= John Jones (physician, died 1709) =

John Jones (1644 or 1645 - 22 August 1709) was a Welsh cleric, inventor and physician.

==Life==
Jones, whose family was from Pentyrch, Glamorgan, was educated at Jesus College, Oxford, where he matriculated on 28 June 1662. He obtained his Bachelor of Arts degree in 1666, with further degrees of Master of Arts in 1670, Bachelor of Civil Law in 1673 and Doctor of Civil Law in 1677. He was a Fellow of the college from 1667 to 1668. He became a licentiate of the Royal College of Physicians in 1677, obtaining a licence from Oxford University in the following year to practise medicine and working thereafter in Windsor, Berkshire.
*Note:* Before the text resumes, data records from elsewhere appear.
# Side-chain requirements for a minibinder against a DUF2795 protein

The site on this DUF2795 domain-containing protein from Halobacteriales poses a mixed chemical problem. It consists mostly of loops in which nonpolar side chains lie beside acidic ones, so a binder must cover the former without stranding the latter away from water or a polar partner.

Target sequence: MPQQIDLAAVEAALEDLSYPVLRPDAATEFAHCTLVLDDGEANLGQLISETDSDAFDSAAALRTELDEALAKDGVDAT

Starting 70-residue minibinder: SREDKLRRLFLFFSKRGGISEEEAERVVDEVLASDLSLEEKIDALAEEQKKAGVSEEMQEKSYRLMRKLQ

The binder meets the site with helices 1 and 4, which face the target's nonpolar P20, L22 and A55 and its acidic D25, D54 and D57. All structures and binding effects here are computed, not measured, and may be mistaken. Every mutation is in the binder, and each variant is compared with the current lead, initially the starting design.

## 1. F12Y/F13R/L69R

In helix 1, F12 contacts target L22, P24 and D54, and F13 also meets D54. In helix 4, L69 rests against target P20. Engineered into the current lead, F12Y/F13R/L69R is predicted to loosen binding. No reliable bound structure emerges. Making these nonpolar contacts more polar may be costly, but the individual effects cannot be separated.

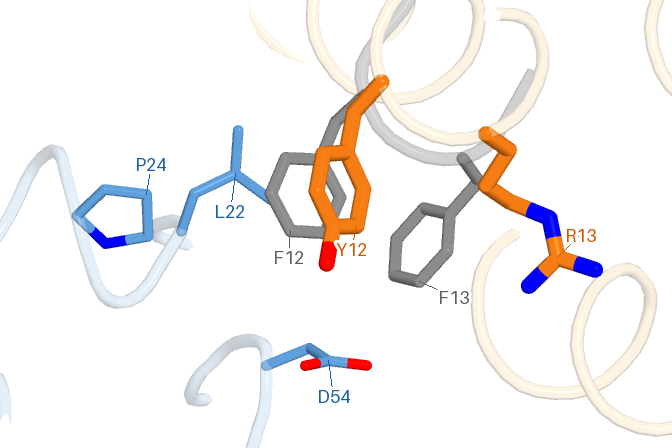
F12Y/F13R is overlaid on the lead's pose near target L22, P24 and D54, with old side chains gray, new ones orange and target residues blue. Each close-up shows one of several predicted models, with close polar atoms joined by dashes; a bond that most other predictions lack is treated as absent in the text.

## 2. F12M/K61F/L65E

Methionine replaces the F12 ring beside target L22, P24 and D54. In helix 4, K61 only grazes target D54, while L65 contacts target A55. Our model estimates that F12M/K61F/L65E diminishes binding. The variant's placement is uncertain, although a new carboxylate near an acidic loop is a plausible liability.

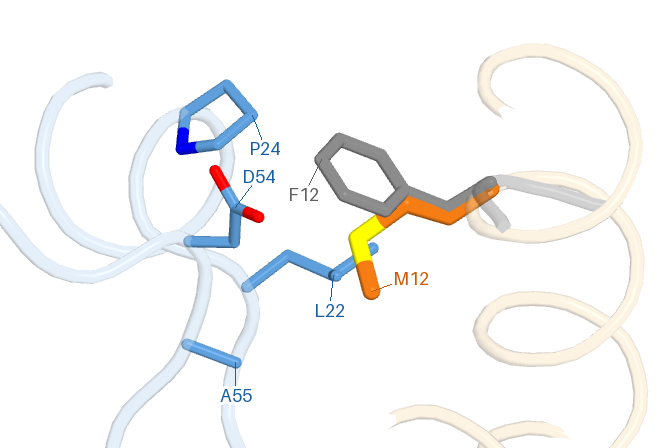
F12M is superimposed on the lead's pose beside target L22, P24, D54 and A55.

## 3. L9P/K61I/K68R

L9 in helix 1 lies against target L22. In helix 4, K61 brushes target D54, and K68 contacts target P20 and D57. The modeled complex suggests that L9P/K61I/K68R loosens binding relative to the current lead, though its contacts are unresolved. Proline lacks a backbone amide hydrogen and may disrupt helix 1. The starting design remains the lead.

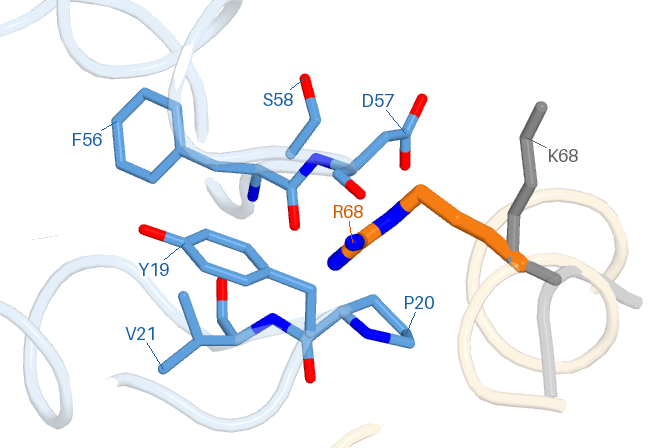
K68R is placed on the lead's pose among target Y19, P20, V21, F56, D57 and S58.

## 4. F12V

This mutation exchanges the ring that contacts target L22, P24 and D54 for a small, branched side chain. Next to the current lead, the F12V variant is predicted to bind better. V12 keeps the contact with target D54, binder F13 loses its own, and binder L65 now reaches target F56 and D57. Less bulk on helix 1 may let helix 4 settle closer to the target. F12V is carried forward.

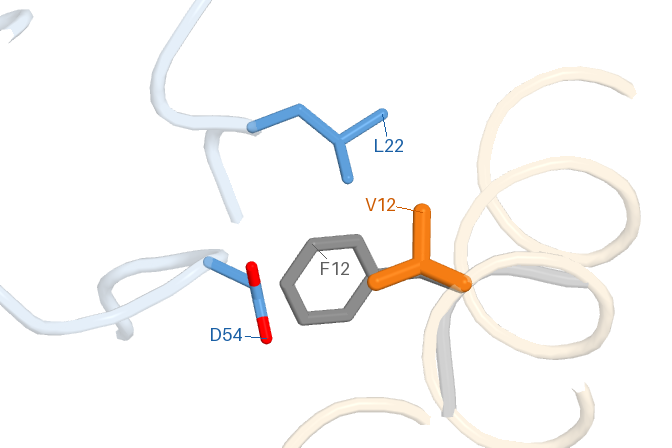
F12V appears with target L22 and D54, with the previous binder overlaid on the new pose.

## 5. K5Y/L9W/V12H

He was appointed chancellor of Llandaff Cathedral in 1686, but the then Bishop of Llandaff, William Beaw, disputed the appointment and Jones was not able to take up his position until 1691.

His works included a treatise, in Latin, on fevers (De febribus intermittentibus) (1683), and The Mysteries of Opium Revealed (1700), which was described by one commentator as "extraordinary and perfectly unintelligible". He also invented a clock which Robert Plot described as being "moved by the air, equally expressed out of bellows of a cylindrical form, falling into folds in its descent, much after the manner of paper lanterns."

After his death, on 22 August 1709, he was buried near the west door of Llandaff Cathedral.